To Love or Not to Be: Janek Ledecký’s Musical Hamlet and Shakespeare Negotiations in Korea
Abstract
Popular Entertainment Studies, Vol. 7, Issue 1-2, pp. 75-92 ISSN 1837-9303 © 2016 The Author. Published by the School of
Creative Arts, Faculty of Education & Arts, The University of Newcastle, Australia.

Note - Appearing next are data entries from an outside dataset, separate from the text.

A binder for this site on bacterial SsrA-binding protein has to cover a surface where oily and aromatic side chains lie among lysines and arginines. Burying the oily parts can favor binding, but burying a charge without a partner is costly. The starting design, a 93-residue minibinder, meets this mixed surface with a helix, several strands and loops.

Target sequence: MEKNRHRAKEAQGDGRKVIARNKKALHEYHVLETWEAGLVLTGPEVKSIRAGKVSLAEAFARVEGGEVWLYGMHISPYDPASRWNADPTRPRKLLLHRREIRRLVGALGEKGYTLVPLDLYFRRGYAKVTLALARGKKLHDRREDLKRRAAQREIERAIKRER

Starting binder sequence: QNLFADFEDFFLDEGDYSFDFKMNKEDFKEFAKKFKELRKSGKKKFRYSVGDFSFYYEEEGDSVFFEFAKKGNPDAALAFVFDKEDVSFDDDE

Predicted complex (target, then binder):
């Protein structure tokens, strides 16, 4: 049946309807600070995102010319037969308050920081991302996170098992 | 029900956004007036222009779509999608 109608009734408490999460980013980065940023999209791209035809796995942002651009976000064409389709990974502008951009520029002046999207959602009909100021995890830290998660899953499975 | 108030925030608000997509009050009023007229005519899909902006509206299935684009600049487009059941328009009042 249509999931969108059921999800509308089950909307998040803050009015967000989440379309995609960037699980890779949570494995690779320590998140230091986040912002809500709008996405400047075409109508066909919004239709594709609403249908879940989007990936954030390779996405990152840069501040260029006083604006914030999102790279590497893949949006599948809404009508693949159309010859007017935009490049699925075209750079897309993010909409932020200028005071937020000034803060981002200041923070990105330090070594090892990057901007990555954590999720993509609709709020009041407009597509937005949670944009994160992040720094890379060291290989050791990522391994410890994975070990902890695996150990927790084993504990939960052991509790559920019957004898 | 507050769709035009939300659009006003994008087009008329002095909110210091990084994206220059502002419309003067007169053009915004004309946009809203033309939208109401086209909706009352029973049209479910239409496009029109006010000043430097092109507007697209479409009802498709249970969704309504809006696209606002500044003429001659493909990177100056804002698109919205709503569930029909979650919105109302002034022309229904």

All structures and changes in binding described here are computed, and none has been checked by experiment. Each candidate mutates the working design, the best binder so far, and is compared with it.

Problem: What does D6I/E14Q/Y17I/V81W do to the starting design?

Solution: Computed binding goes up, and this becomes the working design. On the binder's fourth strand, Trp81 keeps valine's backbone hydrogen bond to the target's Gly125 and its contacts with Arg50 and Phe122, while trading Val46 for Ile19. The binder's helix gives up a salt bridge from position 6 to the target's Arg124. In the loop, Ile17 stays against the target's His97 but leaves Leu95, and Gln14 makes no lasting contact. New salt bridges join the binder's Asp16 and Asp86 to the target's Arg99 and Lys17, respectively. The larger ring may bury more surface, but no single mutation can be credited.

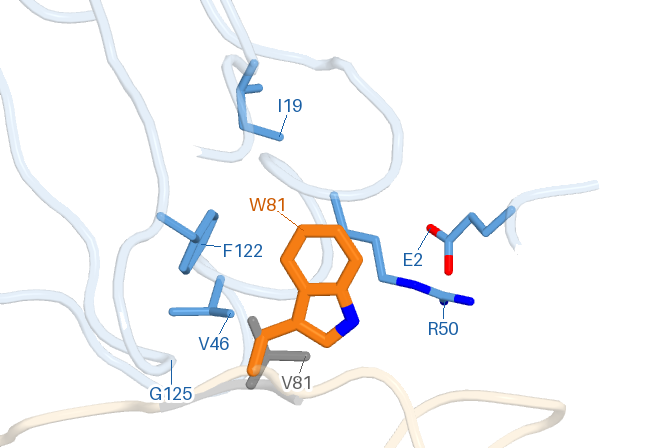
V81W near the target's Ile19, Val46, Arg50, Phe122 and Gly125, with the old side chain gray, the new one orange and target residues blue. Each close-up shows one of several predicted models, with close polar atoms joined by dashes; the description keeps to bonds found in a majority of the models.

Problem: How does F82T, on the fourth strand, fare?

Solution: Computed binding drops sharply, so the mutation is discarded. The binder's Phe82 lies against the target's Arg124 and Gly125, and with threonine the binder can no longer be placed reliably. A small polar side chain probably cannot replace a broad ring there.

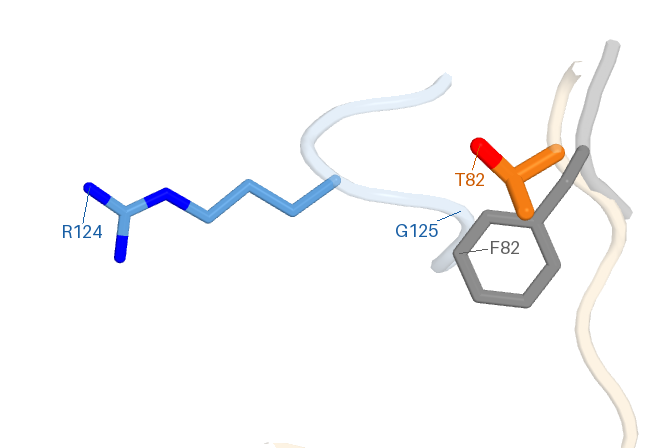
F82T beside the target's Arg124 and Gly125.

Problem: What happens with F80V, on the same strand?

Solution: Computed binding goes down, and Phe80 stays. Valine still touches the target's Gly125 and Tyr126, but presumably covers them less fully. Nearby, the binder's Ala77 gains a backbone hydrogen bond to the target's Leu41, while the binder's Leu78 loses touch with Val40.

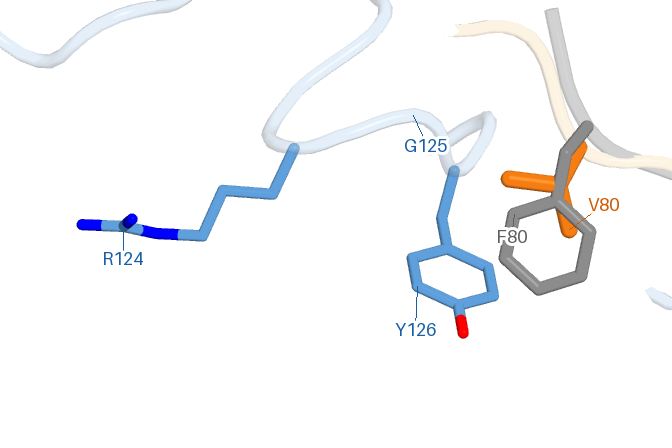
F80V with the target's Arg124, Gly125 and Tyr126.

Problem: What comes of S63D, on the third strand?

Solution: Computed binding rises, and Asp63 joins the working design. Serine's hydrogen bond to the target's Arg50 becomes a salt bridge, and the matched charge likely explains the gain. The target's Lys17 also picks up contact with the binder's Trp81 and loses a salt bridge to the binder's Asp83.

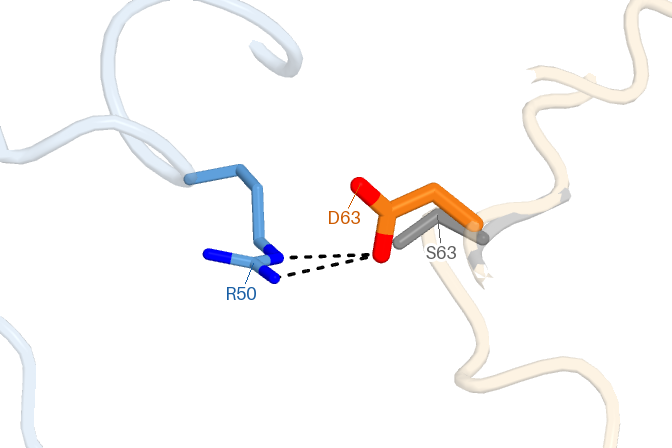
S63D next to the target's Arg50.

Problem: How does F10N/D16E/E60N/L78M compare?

To Love or Not to Be: Janek Ledecký’s Musical Hamlet and Shakespeare Negotiations in Korea
Janek Ledecký’s Musical Hamlet is a significant addition to Shakespeare’s musicology that deserves scholarly attention. This Czech-originated musical, which ran worldwide from 1999 to 2012, is a rare version of the play that successfully accommodates the tragic in a commercial musical form. This article examines the birth of Musical Hamlet as tragic melodrama in relation to the rise of the mega-musical. After a brief description of how it is adapted into a tragic romance, it considers Shakespeare’s relation to popular culture, particularly in the South Korean context, examining the production, marketing and reception of Musical Hamlet in Seoul. The four revivals of Musical Hamlet in Korea record a process of careful negotiations between Shakespeare and the theatre market to produce a middlebrow cultural entertainment. Shakespeare’s dwindling share in the negotiations demonstrates the dominance of late capitalist nobrow over residual high art in the cultural geography of South Korea.